Six years later, as I worked at Roland Garros, Joan entered the hospital, the result of an infection that made it impossible for her to walk. All that summer of 2010, she bounced back and forth between the hospital and a skilled nursing facility.
“Things will work out,” she said. “I’ve always had faith in you, so now it’s your turn to have faith in me. It will all work out.”
She’d also said many times that she was aware that part of things working out was that she would die.
Now if you’re a tennis goon like me, you might know the meaning of September 2. It’s Jimmy Connors’ birthday, an occurrence made most vivid in 1991, the year he turned 39 and beat Aaron Krickstein in a match that has been shown so much on television that it’s become tennis’ version of “It’s A Wonderful Life.” Joan and I had watched it too, by that time on a color TV.
By late August of 2010, Joan had been in the hospital for more than three months. Events had taken such a turn that I’d told Tennis Channel I was unable to attend and work at that year’s US Open. On Thursday the 26th, I received a call from Joan’s doctor.
“The antibiotics aren’t working.”
By Saturday, she was in the hospital’s hospice.
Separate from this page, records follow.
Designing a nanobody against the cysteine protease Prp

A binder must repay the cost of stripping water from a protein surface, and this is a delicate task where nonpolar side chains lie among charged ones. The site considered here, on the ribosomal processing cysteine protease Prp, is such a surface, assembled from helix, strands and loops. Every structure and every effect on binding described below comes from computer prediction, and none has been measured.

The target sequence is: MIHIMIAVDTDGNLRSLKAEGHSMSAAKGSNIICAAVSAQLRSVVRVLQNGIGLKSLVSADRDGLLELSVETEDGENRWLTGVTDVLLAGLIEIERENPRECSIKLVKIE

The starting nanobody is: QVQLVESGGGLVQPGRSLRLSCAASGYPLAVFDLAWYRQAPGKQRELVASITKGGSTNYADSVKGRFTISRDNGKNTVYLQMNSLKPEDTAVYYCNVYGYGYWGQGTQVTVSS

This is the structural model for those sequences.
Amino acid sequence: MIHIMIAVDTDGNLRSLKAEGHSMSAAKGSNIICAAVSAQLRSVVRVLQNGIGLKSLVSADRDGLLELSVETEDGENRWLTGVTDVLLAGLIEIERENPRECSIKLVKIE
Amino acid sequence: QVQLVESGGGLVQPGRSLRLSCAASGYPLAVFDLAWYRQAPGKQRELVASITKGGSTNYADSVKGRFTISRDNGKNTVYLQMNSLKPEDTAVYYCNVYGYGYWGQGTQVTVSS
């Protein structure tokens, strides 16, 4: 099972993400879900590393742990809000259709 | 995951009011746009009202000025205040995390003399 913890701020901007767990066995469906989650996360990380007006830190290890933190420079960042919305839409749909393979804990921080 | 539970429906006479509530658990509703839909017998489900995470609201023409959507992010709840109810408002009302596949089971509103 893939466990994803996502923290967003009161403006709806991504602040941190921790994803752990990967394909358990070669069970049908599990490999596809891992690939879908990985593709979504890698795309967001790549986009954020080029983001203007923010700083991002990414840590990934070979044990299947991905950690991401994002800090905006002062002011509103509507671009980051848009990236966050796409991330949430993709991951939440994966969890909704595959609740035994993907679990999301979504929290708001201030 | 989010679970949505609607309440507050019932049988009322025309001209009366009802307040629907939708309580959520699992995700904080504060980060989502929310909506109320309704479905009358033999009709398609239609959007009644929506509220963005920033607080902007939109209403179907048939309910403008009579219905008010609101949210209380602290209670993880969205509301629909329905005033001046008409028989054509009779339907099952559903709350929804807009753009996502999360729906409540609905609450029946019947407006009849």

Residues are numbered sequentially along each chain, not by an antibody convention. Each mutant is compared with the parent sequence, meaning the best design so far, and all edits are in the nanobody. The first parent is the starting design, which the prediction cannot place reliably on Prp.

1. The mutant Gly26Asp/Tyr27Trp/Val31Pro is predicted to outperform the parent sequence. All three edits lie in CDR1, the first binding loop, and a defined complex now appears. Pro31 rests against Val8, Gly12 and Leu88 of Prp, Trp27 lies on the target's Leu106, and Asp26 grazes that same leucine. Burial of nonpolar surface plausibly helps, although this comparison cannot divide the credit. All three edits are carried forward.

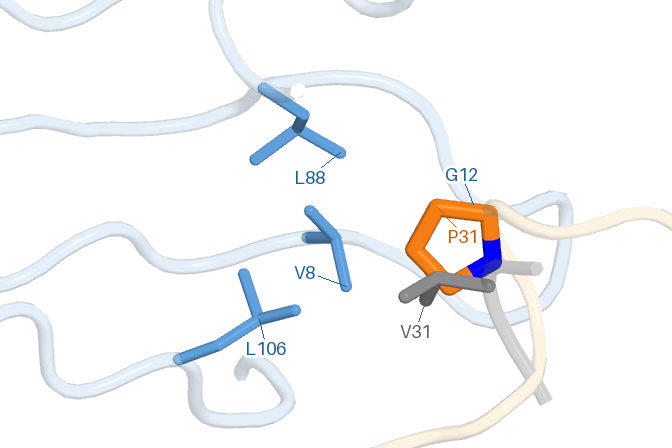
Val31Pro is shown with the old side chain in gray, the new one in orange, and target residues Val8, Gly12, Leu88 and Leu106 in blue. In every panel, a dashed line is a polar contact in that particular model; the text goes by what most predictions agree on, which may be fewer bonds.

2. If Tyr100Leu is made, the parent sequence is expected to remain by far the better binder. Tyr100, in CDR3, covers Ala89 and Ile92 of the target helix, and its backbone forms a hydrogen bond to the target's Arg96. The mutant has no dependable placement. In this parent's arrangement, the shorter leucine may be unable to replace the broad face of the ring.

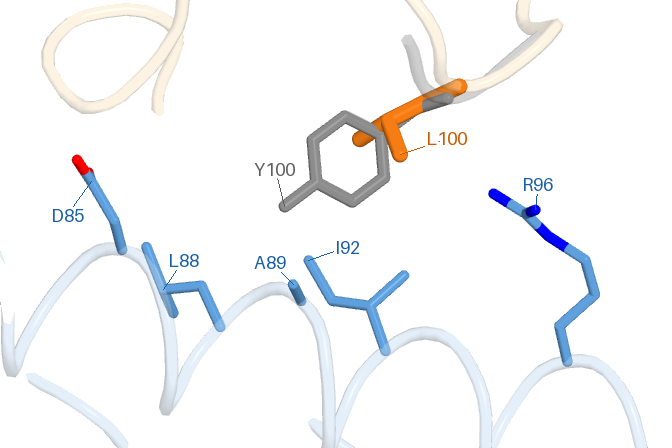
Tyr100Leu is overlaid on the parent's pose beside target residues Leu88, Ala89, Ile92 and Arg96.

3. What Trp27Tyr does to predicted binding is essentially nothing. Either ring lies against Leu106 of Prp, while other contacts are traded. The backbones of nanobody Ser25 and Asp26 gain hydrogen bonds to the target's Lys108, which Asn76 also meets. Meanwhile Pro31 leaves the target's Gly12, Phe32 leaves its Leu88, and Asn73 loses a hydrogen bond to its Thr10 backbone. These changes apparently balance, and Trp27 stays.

As the 2010 US Open got underway two days later, I recalled a trip I’d taken there 20 years earlier (my first US Open with a media credential). “It could be Jimbo’s last Open,” Joan had told me. “You have to go. Go to the Open. Be open. Good things can happen.”
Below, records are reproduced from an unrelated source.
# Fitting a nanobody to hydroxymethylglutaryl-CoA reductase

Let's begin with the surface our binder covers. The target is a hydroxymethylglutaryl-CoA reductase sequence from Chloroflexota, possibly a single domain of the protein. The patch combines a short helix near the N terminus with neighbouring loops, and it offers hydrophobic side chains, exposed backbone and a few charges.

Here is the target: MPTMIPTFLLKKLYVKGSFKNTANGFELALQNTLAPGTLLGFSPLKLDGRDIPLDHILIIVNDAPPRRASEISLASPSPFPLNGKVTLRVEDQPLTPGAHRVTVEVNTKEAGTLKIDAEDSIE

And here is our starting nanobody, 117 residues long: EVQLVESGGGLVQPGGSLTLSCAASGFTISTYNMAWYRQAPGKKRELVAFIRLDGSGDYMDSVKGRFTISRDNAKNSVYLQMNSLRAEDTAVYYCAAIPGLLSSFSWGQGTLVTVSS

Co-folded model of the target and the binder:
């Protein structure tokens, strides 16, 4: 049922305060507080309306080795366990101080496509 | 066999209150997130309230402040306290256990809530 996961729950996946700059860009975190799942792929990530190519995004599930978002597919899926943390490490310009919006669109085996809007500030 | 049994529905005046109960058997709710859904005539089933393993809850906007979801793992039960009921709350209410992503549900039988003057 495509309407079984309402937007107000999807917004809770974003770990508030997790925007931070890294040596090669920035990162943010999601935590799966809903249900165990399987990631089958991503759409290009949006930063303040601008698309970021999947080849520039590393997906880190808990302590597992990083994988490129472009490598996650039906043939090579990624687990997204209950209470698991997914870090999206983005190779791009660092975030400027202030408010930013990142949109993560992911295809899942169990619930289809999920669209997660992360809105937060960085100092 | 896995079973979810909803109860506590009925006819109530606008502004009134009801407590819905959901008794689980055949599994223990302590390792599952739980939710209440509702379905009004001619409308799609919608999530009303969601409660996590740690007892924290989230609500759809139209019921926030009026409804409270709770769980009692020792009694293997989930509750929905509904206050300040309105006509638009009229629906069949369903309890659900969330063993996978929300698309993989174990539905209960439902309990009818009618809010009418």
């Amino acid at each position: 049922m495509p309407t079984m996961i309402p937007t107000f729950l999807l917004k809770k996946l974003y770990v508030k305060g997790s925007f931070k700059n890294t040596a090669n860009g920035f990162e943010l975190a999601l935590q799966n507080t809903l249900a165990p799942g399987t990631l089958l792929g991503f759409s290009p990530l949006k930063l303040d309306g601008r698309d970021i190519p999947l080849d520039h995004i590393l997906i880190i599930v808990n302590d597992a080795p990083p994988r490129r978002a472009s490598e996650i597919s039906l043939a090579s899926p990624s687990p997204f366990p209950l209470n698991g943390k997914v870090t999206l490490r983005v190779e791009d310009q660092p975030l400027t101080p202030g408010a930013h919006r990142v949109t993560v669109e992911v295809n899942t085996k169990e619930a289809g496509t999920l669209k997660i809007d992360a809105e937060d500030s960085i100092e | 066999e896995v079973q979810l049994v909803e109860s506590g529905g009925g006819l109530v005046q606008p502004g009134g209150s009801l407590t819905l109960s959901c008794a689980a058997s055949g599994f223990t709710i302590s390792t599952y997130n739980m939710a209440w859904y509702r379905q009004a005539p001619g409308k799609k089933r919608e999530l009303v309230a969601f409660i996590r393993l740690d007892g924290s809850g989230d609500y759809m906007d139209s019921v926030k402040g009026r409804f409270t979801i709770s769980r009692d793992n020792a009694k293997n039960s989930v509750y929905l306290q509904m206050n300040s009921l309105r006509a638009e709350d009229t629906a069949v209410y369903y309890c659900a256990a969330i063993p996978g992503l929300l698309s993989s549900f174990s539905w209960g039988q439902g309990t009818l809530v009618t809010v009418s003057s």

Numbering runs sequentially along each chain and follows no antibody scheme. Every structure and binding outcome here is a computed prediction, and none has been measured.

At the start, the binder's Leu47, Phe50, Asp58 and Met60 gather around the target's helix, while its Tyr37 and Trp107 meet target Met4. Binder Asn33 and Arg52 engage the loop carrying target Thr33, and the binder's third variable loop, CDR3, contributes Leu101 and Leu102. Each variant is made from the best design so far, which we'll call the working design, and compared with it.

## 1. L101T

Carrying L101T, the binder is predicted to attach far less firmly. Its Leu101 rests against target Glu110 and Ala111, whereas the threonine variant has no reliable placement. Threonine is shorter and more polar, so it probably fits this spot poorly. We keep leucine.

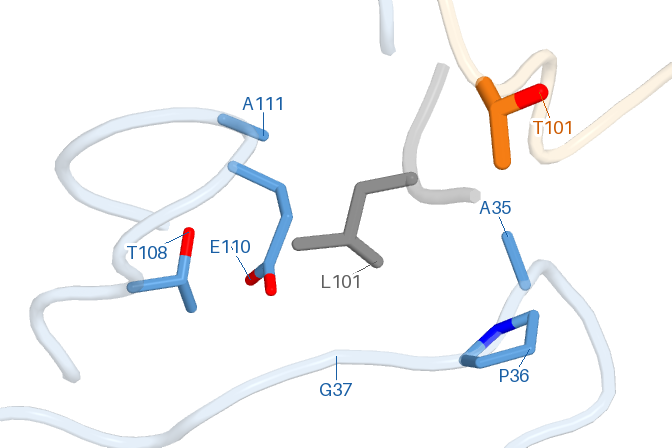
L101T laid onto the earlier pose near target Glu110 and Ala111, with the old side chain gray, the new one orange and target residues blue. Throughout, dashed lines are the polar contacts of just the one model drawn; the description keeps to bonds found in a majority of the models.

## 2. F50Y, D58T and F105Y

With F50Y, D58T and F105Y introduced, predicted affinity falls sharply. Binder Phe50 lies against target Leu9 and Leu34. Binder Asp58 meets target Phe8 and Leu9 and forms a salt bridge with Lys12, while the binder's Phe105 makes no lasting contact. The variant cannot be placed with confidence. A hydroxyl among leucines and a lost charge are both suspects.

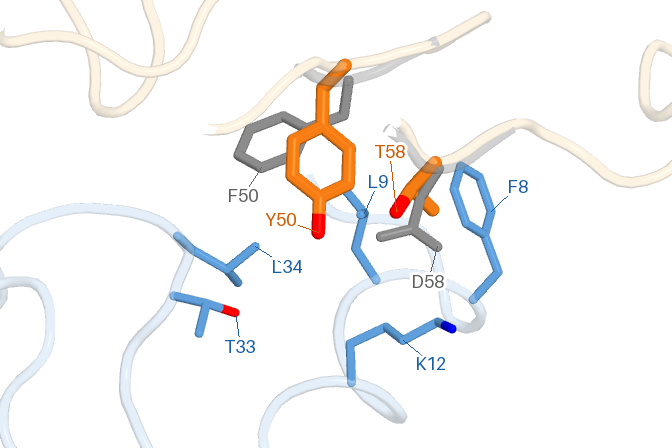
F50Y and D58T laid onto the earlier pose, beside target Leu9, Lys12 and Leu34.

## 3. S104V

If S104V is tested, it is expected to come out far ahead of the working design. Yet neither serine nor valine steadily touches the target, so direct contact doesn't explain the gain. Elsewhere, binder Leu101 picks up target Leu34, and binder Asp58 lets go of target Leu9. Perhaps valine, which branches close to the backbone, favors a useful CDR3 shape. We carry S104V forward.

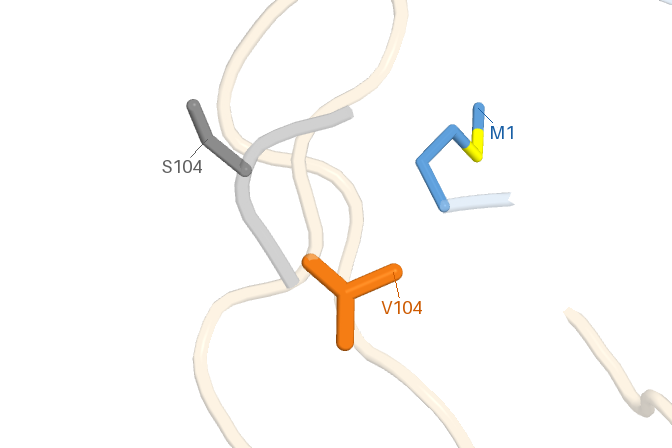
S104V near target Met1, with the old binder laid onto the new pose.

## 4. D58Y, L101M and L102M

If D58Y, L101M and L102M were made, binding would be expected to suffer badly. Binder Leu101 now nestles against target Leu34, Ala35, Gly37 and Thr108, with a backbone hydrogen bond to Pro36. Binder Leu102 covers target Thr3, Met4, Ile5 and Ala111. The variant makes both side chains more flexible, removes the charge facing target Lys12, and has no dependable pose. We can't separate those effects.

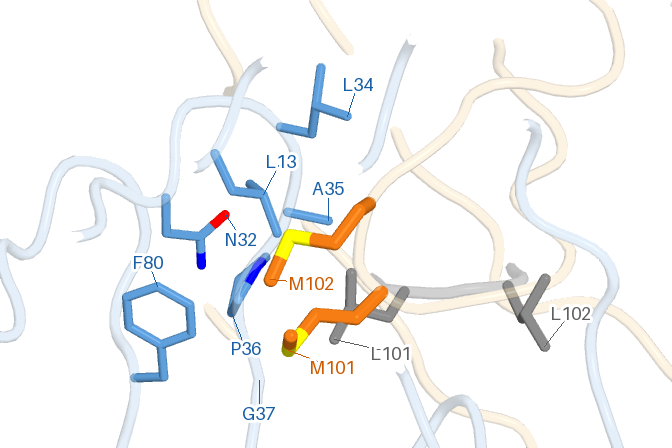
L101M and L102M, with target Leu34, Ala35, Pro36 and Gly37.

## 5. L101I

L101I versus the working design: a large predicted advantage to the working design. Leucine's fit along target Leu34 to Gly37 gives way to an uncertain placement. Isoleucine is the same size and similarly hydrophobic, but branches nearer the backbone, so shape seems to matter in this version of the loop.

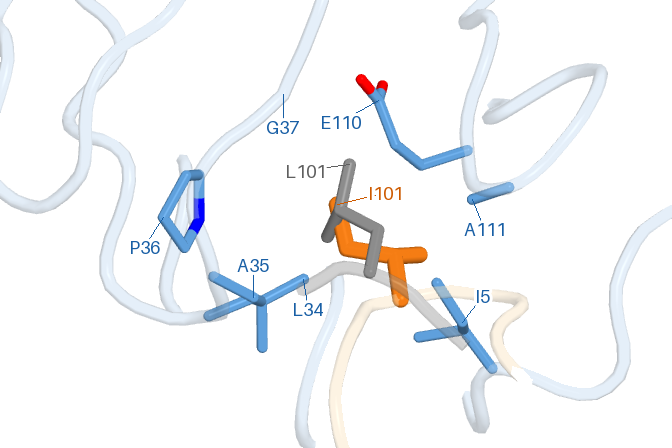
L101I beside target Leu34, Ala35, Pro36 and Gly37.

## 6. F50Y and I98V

She was right. I’d bumped into Connors that day in 1990, spent the better part of the afternoon and evening with him as he practiced and walked the grounds like an exiled CEO. As we exited past 10:30 p.m., Connors cast his eyes at Louis Armstrong and said to me, “If I ever get back there, that place is going to rock and roll.” As the world found out 12 months later, Connors was true to his word. The whole experience jump-started my quest to write the book.
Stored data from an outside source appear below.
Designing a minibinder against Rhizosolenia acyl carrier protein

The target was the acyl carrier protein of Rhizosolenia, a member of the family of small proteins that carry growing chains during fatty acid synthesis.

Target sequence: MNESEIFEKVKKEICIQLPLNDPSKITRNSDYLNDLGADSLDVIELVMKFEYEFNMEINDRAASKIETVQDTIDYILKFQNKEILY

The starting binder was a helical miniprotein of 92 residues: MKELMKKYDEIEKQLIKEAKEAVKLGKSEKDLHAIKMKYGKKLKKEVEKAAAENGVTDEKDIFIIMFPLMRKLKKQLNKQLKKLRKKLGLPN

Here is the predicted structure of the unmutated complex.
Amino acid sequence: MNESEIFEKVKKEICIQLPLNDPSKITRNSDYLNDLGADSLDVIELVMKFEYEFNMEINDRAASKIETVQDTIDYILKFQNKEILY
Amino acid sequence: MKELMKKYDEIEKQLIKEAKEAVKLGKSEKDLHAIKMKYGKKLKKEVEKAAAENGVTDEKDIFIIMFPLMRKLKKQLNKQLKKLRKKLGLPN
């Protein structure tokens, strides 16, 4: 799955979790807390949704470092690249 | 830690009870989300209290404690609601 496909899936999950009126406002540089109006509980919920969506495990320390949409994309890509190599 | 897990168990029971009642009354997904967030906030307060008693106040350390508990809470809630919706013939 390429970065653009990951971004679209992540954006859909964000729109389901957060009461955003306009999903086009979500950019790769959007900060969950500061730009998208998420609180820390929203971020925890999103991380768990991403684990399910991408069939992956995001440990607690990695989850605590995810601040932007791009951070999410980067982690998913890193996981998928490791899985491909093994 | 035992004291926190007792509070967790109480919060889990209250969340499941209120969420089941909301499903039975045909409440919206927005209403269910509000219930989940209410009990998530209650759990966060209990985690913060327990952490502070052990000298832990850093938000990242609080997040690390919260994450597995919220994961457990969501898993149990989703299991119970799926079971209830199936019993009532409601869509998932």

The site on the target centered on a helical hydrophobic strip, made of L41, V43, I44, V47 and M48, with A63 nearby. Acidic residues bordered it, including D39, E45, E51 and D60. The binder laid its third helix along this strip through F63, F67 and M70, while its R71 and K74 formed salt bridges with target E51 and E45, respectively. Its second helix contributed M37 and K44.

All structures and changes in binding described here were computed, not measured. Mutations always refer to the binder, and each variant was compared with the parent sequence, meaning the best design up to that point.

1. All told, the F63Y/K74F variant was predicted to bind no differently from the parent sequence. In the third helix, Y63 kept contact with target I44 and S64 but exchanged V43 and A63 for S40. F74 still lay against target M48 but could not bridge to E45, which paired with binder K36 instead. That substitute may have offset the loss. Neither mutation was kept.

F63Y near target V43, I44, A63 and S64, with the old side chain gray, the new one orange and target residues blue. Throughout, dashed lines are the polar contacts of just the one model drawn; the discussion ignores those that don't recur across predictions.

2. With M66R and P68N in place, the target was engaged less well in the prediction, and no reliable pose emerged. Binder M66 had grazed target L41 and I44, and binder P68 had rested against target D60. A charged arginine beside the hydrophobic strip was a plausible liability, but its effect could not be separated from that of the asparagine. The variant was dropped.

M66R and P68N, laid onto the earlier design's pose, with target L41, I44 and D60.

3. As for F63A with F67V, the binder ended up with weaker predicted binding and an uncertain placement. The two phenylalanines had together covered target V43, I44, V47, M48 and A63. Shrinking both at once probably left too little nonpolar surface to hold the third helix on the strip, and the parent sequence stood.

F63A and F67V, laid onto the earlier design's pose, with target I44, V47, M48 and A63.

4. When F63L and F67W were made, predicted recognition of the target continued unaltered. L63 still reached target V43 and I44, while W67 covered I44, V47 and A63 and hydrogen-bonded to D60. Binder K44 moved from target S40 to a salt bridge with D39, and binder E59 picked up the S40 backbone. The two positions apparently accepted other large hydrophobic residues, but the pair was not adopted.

By September 2, 2010, Joan was unable to speak.
“The war is over,” I told her early that morning.
Barely an hour later, she drew her last breath.
And I’ve followed guys to the ends of the earth just to play them again.
This marks my seventh straight trip to the US Open without Joan. Does it get easier? Harder? Less pain? More pain? Are these even the right questions?
It is powerful and meaningful to mark this anniversary and draw on the support of so many, on the vast friends and colleagues, acquaintances and numerous faces that comprise the tennis world. It was an odd thing: Connors had shown me the value of fierce self-reliance, of maniacal lone wolf-like independence that bordered on the paranoid.
But maybe there was more to the tennis than that. The data of the sport could warrant that everyone was a potential opponent. Faith showed something else, that just around the corner from solitude was a community.
For surely, somewhere, somehow, deep, deep, deep, even Connors and McEnroe must know that they in some odd way even love one another for all they mutually created and helped one another find inside their own hearts and souls. And if that’s true for those two warriors, surely it’s a viable notion for all others who are part of this crazy sport of supreme individualism. We build community, a good friend told me the week after Joan died, when we share our wounds. Lines are meant to be hit.
As we watched that ’82 US Open on that 12-inch TV, I turned to Joan. “I want to be a part of that world,” I told her.
“Don’t you see?” she said. “You already are.”